BlackRock says coronavirus has weakened the investment case for Indian assets

Devotees, wearing facemasks amid concerns over the spread of the COVID-19 novel coronavirus, arrive to pray at the Golden Temple in Amritsar on March 13, 2020.

Narinder Nanu | AFP | Getty Images

India‘s economy was already slowing when the coronavirus pandemic hit, weakening the case for investors to buy the country’s stocks and bonds, according to a BlackRock portfolio manager.

“Overall it leaves the case a bit weaker,” Neeraj Seth, head of Asian credit at the investment giant, told CNBC’s “Squawk Box Asia” on Tuesday.

“India entered the whole situation of Covid on a weaker footing … and if anything, the lockdown and the slowdown of economy only put more pressure on the banking system,” he added.

The country’s banking sector has long been plagued with troubles such as large amounts of bad debt, which has hurt the economy. Growth in India’s economy — the third largest in Asia — slowed to 4.7% in the quarter ended December 2019. It was the weakest pace in more than six years.

With the country now in lockdown as the government attempts to slow the spread of the coronavirus, Seth said the Indian economy could even contract in the coming quarters.

Official data in India showed total confirmed cases of Covid-19 standing at 10,363 as of Tuesday morning, with 339 deaths. Indian Prime Minister Narendra Modi on Tuesday extended the coronavirus lockdown until May 3. The initial 21-day nationwide restrictions were supposed to have been lifted today.
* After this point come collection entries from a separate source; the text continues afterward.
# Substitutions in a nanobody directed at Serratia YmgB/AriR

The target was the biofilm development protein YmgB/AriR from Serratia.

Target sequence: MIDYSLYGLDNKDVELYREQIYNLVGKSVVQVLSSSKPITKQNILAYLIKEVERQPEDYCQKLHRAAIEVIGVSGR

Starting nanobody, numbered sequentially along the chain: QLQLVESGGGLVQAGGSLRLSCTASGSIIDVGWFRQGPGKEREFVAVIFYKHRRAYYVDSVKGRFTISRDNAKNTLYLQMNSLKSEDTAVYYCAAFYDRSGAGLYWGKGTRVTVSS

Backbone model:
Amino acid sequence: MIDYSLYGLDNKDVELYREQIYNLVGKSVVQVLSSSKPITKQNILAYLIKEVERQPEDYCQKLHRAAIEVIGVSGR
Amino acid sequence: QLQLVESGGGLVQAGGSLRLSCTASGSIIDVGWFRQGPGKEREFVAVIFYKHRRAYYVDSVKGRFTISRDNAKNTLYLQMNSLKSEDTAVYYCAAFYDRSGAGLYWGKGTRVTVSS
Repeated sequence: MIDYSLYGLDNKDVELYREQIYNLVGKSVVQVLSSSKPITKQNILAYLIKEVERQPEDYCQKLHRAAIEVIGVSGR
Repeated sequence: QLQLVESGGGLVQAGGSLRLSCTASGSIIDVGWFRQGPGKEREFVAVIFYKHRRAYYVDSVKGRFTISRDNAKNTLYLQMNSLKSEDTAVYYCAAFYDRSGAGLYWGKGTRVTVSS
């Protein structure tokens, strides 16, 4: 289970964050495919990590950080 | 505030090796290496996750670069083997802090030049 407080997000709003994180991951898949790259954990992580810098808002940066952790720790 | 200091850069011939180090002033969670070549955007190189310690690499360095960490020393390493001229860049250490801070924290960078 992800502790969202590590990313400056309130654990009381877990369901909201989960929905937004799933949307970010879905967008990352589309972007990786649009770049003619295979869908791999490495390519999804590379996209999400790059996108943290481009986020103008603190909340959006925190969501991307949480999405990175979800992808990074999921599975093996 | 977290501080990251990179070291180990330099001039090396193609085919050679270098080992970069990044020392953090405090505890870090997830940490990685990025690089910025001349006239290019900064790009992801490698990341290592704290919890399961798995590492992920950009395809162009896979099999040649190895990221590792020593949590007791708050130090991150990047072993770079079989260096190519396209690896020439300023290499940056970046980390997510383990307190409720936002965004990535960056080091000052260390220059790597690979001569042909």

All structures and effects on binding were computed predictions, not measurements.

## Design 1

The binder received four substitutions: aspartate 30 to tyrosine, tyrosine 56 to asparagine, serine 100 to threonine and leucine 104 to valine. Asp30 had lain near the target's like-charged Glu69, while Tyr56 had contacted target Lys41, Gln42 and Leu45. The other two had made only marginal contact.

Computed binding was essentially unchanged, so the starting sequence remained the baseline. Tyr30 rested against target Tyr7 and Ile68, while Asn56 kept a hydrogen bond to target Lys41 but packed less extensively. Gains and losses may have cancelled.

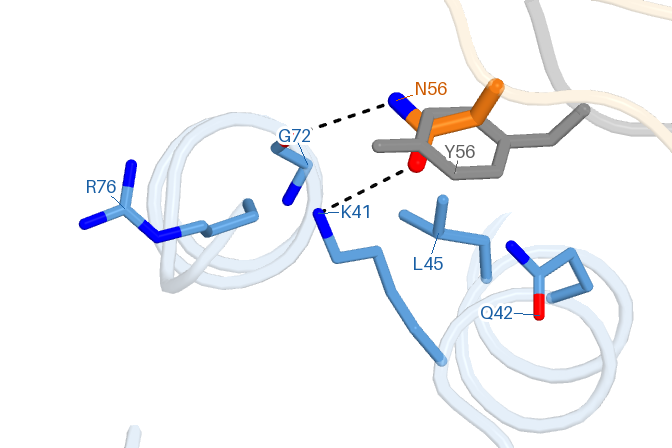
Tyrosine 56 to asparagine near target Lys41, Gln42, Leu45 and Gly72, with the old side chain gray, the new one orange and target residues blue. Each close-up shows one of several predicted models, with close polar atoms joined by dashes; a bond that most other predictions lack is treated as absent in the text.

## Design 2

Slower economic growth means that company earnings will be hurt, and that would hit the prices of stocks and certain bonds, said Seth, adding that BlackRock has been “cautious” on Indian credit at the “lower end” of the ratings spectrum.

But with India’s central bank — the Reserve Bank of India or RBI — expected to cut interest rates further, fixed income investments could benefit, he said.

“So overall, the case for fixed income, probably positive because we do expect the RBI to cut rate and the direction of monetary policy is still towards easing; the case for Indian credit, a little bit more nuanced, a bit more mixed depending on quality … and also case for equities also remain mixed here,” said Seth.